(Task to carry out) The output is a word-for-word repeat of the listing below, free of images.

(Dataset records)
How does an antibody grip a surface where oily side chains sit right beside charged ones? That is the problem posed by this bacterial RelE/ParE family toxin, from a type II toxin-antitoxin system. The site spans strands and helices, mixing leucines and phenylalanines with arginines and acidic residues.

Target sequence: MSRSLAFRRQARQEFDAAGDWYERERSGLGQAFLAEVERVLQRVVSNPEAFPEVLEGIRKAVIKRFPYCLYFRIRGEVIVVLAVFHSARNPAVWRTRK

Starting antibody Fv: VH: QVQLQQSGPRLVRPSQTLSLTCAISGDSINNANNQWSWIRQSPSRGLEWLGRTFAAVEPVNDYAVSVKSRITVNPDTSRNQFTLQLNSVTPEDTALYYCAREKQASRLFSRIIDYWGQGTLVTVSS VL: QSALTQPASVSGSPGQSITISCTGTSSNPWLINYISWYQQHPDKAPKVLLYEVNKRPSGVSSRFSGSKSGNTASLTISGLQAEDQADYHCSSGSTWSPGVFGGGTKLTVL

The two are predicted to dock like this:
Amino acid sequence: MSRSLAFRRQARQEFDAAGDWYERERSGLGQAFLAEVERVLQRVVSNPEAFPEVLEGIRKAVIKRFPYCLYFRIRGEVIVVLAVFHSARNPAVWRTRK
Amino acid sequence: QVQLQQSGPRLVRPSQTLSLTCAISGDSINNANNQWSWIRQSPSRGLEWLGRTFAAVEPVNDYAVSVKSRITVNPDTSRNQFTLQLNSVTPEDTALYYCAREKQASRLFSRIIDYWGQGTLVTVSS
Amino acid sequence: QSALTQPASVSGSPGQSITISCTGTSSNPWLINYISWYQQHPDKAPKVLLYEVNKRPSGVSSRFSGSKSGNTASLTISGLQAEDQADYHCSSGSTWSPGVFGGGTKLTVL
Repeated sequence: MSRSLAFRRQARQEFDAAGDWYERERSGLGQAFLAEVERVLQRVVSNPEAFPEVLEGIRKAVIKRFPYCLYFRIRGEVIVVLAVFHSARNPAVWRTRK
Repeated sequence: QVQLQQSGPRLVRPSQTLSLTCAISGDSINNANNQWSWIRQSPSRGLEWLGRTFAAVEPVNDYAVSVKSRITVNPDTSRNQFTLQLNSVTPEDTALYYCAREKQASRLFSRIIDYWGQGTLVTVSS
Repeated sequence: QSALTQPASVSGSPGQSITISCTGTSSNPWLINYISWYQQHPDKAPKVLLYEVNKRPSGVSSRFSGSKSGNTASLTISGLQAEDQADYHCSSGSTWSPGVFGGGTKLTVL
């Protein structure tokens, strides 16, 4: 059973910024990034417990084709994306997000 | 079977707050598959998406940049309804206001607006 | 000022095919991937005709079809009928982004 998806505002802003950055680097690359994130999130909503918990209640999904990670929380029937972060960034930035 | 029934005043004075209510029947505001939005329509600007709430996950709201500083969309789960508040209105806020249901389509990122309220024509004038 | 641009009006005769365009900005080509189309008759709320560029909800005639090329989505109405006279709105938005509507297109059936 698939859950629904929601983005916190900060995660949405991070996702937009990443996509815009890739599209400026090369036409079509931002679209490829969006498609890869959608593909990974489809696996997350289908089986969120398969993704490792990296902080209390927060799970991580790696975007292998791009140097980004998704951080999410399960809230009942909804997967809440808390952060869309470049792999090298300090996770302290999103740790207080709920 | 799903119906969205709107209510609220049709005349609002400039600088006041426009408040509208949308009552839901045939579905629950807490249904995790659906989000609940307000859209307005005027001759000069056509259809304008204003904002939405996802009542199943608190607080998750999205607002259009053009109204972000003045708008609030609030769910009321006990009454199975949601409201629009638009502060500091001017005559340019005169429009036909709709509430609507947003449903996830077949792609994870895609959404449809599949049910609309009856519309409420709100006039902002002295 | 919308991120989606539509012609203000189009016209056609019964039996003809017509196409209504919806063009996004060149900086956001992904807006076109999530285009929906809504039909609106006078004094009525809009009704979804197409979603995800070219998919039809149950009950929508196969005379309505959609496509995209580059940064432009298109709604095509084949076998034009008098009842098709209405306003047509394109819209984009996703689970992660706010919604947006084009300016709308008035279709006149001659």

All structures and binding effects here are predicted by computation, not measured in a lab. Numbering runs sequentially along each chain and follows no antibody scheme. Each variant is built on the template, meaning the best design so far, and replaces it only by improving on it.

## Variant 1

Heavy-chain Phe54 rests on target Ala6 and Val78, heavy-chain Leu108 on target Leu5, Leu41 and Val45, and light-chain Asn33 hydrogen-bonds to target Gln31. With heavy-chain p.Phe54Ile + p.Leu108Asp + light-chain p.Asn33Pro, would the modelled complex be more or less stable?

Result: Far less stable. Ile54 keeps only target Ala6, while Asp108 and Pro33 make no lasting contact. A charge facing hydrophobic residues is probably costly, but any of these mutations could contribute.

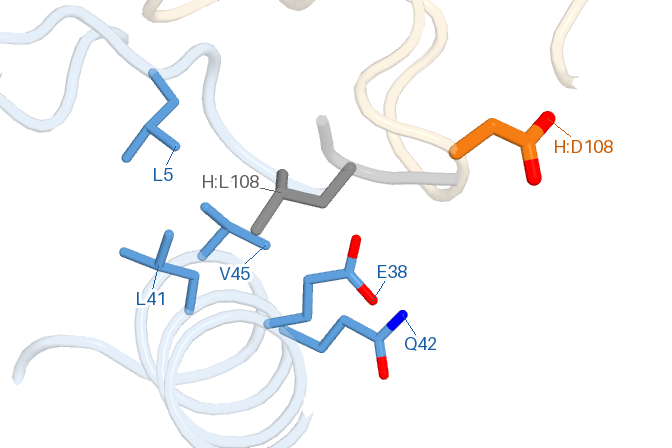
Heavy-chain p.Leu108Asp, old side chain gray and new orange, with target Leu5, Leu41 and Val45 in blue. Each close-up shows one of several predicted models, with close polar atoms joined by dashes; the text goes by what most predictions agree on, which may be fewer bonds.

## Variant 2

(Problem solution)
How does an antibody grip a surface where oily side chains sit right beside charged ones? That is the problem posed by this bacterial RelE/ParE family toxin, from a type II toxin-antitoxin system. The site spans strands and helices, mixing leucines and phenylalanines with arginines and acidic residues.

Target sequence: MSRSLAFRRQARQEFDAAGDWYERERSGLGQAFLAEVERVLQRVVSNPEAFPEVLEGIRKAVIKRFPYCLYFRIRGEVIVVLAVFHSARNPAVWRTRK

Starting antibody Fv: VH: QVQLQQSGPRLVRPSQTLSLTCAISGDSINNANNQWSWIRQSPSRGLEWLGRTFAAVEPVNDYAVSVKSRITVNPDTSRNQFTLQLNSVTPEDTALYYCAREKQASRLFSRIIDYWGQGTLVTVSS VL: QSALTQPASVSGSPGQSITISCTGTSSNPWLINYISWYQQHPDKAPKVLLYEVNKRPSGVSSRFSGSKSGNTASLTISGLQAEDQADYHCSSGSTWSPGVFGGGTKLTVL

The two are predicted to dock like this:
Amino acid sequence: MSRSLAFRRQARQEFDAAGDWYERERSGLGQAFLAEVERVLQRVVSNPEAFPEVLEGIRKAVIKRFPYCLYFRIRGEVIVVLAVFHSARNPAVWRTRK
Amino acid sequence: QVQLQQSGPRLVRPSQTLSLTCAISGDSINNANNQWSWIRQSPSRGLEWLGRTFAAVEPVNDYAVSVKSRITVNPDTSRNQFTLQLNSVTPEDTALYYCAREKQASRLFSRIIDYWGQGTLVTVSS
Amino acid sequence: QSALTQPASVSGSPGQSITISCTGTSSNPWLINYISWYQQHPDKAPKVLLYEVNKRPSGVSSRFSGSKSGNTASLTISGLQAEDQADYHCSSGSTWSPGVFGGGTKLTVL
Repeated sequence: MSRSLAFRRQARQEFDAAGDWYERERSGLGQAFLAEVERVLQRVVSNPEAFPEVLEGIRKAVIKRFPYCLYFRIRGEVIVVLAVFHSARNPAVWRTRK
Repeated sequence: QVQLQQSGPRLVRPSQTLSLTCAISGDSINNANNQWSWIRQSPSRGLEWLGRTFAAVEPVNDYAVSVKSRITVNPDTSRNQFTLQLNSVTPEDTALYYCAREKQASRLFSRIIDYWGQGTLVTVSS
Repeated sequence: QSALTQPASVSGSPGQSITISCTGTSSNPWLINYISWYQQHPDKAPKVLLYEVNKRPSGVSSRFSGSKSGNTASLTISGLQAEDQADYHCSSGSTWSPGVFGGGTKLTVL
């Protein structure tokens, strides 16, 4: 059973910024990034417990084709994306997000 | 079977707050598959998406940049309804206001607006 | 000022095919991937005709079809009928982004 998806505002802003950055680097690359994130999130909503918990209640999904990670929380029937972060960034930035 | 029934005043004075209510029947505001939005329509600007709430996950709201500083969309789960508040209105806020249901389509990122309220024509004038 | 641009009006005769365009900005080509189309008759709320560029909800005639090329989505109405006279709105938005509507297109059936 698939859950629904929601983005916190900060995660949405991070996702937009990443996509815009890739599209400026090369036409079509931002679209490829969006498609890869959608593909990974489809696996997350289908089986969120398969993704490792990296902080209390927060799970991580790696975007292998791009140097980004998704951080999410399960809230009942909804997967809440808390952060869309470049792999090298300090996770302290999103740790207080709920 | 799903119906969205709107209510609220049709005349609002400039600088006041426009408040509208949308009552839901045939579905629950807490249904995790659906989000609940307000859209307005005027001759000069056509259809304008204003904002939405996802009542199943608190607080998750999205607002259009053009109204972000003045708008609030609030769910009321006990009454199975949601409201629009638009502060500091001017005559340019005169429009036909709709509430609507947003449903996830077949792609994870895609959404449809599949049910609309009856519309409420709100006039902002002295 | 919308991120989606539509012609203000189009016209056609019964039996003809017509196409209504919806063009996004060149900086956001992904807006076109999530285009929906809504039909609106006078004094009525809009009704979804197409979603995800070219998919039809149950009950929508196969005379309505959609496509995209580059940064432009298109709604095509084949076998034009008098009842098709209405306003047509394109819209984009996703689970992660706010919604947006084009300016709308008035279709006149001659």

All structures and binding effects here are predicted by computation, not measured in a lab. Numbering runs sequentially along each chain and follows no antibody scheme. Each variant is built on the template, meaning the best design so far, and replaces it only by improving on it.

## Variant 1

Heavy-chain Phe54 rests on target Ala6 and Val78, heavy-chain Leu108 on target Leu5, Leu41 and Val45, and light-chain Asn33 hydrogen-bonds to target Gln31. With heavy-chain p.Phe54Ile + p.Leu108Asp + light-chain p.Asn33Pro, would the modelled complex be more or less stable?

Result: Far less stable. Ile54 keeps only target Ala6, while Asp108 and Pro33 make no lasting contact. A charge facing hydrophobic residues is probably costly, but any of these mutations could contribute.

Heavy-chain p.Leu108Asp, old side chain gray and new orange, with target Leu5, Leu41 and Val45 in blue. Each close-up shows one of several predicted models, with close polar atoms joined by dashes; the text goes by what most predictions agree on, which may be fewer bonds.

## Variant 2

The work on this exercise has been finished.